Produce the tally of lines in the material below that hold "this", without anything else.
Segment Start: Data excerpts
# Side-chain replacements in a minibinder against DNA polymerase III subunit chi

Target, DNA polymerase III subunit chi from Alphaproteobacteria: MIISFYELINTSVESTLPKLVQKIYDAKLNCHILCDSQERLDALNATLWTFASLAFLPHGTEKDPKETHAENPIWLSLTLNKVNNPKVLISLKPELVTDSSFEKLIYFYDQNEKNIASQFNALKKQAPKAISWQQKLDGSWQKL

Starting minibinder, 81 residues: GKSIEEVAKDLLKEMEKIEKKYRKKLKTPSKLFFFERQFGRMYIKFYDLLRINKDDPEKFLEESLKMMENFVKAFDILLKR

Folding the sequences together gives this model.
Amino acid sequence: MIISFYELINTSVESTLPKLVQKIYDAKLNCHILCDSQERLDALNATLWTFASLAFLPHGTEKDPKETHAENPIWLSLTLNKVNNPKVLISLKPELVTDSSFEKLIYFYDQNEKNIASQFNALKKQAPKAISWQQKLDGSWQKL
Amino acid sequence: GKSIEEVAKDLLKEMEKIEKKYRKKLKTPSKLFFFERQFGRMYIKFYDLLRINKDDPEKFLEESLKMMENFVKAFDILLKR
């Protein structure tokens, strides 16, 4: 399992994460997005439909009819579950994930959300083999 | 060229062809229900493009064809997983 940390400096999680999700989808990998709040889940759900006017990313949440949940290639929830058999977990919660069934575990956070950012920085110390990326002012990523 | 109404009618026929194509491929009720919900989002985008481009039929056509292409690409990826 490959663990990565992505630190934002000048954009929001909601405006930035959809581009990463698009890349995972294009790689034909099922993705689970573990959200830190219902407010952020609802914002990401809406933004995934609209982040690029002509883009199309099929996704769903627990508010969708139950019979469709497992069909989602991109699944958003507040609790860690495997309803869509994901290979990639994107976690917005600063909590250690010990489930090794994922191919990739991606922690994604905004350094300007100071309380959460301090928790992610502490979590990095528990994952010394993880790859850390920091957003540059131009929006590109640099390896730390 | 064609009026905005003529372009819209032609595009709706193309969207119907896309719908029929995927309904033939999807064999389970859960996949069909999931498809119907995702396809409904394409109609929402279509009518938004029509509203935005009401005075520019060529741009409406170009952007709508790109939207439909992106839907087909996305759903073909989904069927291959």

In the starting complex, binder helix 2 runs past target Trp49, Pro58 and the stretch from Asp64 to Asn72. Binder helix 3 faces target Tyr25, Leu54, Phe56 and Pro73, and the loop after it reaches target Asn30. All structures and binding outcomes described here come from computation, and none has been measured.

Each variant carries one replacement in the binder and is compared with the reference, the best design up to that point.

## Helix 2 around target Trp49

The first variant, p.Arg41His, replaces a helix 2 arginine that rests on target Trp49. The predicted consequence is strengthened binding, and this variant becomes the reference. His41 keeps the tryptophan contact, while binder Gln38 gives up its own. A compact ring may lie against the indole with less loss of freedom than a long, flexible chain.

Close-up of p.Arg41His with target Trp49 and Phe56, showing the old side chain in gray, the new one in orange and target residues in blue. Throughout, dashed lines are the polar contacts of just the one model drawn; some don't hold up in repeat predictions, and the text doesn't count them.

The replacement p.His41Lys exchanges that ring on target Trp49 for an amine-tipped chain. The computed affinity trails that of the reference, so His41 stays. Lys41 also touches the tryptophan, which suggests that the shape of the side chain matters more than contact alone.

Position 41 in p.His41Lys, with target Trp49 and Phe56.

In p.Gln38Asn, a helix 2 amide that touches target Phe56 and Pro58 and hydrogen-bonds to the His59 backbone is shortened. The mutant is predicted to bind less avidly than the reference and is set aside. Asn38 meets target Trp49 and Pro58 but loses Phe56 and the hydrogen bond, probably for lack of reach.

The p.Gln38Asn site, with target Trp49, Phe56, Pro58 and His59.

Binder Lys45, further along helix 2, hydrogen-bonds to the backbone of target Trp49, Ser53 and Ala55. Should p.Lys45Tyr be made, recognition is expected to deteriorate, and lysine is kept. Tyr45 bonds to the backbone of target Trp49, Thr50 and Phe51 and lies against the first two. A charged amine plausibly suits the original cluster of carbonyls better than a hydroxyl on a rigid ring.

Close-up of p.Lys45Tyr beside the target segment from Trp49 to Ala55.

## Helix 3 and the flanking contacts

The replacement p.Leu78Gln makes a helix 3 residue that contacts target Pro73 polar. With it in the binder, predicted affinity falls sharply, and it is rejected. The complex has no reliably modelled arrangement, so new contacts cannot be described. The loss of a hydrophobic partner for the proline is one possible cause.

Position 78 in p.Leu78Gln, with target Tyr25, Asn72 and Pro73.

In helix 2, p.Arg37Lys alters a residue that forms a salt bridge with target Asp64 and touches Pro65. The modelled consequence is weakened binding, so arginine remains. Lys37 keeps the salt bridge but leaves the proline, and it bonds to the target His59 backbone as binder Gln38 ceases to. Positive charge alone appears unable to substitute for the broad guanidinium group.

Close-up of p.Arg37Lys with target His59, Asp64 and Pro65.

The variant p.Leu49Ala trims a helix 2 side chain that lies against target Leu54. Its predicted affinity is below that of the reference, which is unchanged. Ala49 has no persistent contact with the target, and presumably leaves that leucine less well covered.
Segment End: Data excerpts
Output: 2